微浓不语,只因她也无法忍受相同的事情。爱情之于她而言,要么两不辜负,要么再不回头。她从不愿将就。
“从前我最爱面子,什么事都要强,临老了,倒是重重栽了一跟头。”长公主自嘲一叹:“宗亲们都在猜测和离的缘由,若不是顾及朝堂平稳,我真想全部抖露出来!让天下人都知道,她赫连璧月到底是个什么样的贱女人,聂星逸又是哪来的贱种!”

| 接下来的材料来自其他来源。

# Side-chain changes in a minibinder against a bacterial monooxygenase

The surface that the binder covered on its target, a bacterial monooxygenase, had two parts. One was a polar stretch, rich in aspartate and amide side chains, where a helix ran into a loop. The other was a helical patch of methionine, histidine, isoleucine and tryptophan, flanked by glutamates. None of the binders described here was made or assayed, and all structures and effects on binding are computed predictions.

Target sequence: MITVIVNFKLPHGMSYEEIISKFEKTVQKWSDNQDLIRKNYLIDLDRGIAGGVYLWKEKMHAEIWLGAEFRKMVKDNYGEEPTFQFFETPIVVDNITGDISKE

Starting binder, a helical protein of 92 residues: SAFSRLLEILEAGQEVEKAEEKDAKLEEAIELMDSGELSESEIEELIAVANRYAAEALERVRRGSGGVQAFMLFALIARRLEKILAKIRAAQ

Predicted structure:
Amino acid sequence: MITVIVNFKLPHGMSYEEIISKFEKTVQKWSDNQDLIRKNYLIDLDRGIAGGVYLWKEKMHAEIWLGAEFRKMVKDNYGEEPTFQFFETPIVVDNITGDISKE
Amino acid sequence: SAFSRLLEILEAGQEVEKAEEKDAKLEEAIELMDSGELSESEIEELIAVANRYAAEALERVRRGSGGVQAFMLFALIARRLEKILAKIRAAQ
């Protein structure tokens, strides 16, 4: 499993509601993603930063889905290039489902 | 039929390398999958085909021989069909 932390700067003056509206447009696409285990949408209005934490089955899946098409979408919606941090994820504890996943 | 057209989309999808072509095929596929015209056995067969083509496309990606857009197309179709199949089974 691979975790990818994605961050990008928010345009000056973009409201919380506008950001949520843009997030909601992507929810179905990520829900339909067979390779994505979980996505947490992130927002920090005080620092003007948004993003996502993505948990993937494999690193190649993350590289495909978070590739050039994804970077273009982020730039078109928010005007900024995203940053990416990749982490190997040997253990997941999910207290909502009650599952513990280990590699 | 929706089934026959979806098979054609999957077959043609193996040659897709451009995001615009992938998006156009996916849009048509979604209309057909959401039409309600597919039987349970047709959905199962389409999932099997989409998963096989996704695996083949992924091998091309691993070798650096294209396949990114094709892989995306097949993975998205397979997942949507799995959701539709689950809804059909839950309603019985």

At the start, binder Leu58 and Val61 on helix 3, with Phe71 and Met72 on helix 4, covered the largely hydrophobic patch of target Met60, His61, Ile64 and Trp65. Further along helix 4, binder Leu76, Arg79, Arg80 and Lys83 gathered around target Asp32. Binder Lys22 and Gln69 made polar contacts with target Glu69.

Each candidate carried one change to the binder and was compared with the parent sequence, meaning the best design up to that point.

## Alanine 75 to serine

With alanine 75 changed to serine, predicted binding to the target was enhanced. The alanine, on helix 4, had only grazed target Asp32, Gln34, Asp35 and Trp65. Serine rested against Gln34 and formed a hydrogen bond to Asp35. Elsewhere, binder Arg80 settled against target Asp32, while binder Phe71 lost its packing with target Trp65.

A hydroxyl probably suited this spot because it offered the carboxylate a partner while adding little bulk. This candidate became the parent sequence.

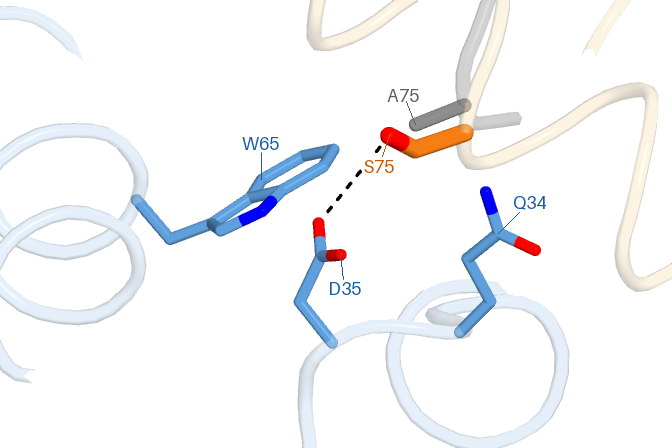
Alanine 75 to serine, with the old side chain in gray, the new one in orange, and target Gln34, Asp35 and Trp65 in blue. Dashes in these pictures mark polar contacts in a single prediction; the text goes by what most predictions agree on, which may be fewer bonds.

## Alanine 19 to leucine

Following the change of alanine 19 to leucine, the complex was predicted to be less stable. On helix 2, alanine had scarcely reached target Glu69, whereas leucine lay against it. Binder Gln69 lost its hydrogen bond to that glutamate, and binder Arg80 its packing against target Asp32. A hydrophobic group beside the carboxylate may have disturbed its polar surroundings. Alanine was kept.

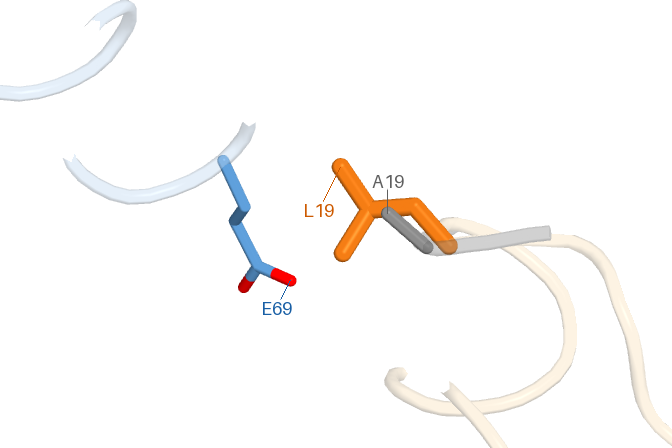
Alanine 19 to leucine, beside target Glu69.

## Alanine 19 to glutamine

微浓默默地为长公主斟酒,她知道,长公主必定想要一醉方休。
长公主是真得太憋屈了,烈酒一杯杯往腹中灌,灌得多了,便开始诉说她与定义侯相识相知的故事,以及两人婚后的种种美满。微浓一直听着,期间偶尔插上一两句话,为她纾解心结。
如此过了一个多时辰,长公主不但没醉,反而略略冷静了些,按捺下心头愤怒,失意地问道:“你是何时知道聂星逸的身世的?”
微浓回忆片刻,答道:“大约是今年十月底。”
“那你是怎么知道的?”长公主再行追问:“聂星痕呢?是他先发现的?还是你先发现的?”

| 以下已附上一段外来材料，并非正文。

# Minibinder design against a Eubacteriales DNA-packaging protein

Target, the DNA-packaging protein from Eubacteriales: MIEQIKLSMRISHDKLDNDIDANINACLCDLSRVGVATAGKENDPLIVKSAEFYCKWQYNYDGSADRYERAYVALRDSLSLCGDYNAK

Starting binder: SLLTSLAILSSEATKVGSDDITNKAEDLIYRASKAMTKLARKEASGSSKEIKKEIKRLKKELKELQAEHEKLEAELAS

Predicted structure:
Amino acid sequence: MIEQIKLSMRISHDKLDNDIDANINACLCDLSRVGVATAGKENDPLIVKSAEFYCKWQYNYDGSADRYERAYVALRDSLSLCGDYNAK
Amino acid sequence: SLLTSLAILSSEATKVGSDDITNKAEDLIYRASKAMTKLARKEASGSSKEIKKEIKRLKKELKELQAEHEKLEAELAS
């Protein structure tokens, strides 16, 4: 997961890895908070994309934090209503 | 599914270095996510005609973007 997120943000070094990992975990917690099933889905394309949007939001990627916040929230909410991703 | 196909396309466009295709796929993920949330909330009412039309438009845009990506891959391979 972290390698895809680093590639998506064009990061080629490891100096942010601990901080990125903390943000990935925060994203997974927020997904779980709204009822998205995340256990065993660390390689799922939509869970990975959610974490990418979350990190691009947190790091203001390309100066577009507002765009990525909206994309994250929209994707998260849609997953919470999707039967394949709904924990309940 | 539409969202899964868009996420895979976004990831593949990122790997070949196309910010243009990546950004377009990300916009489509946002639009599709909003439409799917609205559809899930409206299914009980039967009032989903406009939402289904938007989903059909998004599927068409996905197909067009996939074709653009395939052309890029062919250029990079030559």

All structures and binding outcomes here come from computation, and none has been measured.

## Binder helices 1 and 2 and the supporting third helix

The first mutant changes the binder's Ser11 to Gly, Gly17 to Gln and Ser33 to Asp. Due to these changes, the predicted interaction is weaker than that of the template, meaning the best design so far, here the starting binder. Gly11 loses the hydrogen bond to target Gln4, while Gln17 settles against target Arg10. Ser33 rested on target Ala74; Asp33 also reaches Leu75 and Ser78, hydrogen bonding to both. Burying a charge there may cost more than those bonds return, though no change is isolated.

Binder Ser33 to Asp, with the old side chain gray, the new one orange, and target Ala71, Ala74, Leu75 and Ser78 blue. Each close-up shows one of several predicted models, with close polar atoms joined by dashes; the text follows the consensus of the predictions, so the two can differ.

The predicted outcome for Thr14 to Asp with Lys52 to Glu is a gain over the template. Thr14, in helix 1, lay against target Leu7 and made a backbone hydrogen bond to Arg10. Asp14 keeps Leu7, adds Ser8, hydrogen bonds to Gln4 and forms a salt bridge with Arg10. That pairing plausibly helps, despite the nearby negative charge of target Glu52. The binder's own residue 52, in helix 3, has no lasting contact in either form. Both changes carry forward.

微浓摇了摇头:“我不知道他是怎么发现的,我们……没有讨论过此事。”
长公主放下一直握在手中的夜光杯,神色渐渐清明起来:“你告诉我,你是怎么发现的?”
微浓迟疑片刻,到底还是捋了捋思绪,从头说起:“您寿宴的三日前,曾向我展示过那只镯子。当时我没对您提起,但其实,明丹姝也有一只款式相同的,是银色。”
“我原本还以为,是定义侯的图样被宫里抄了去,怕惹您生气,我便没将此事告诉您。但您寿辰当晚,王上,不,先王突然昏倒,我才对此事上了心。”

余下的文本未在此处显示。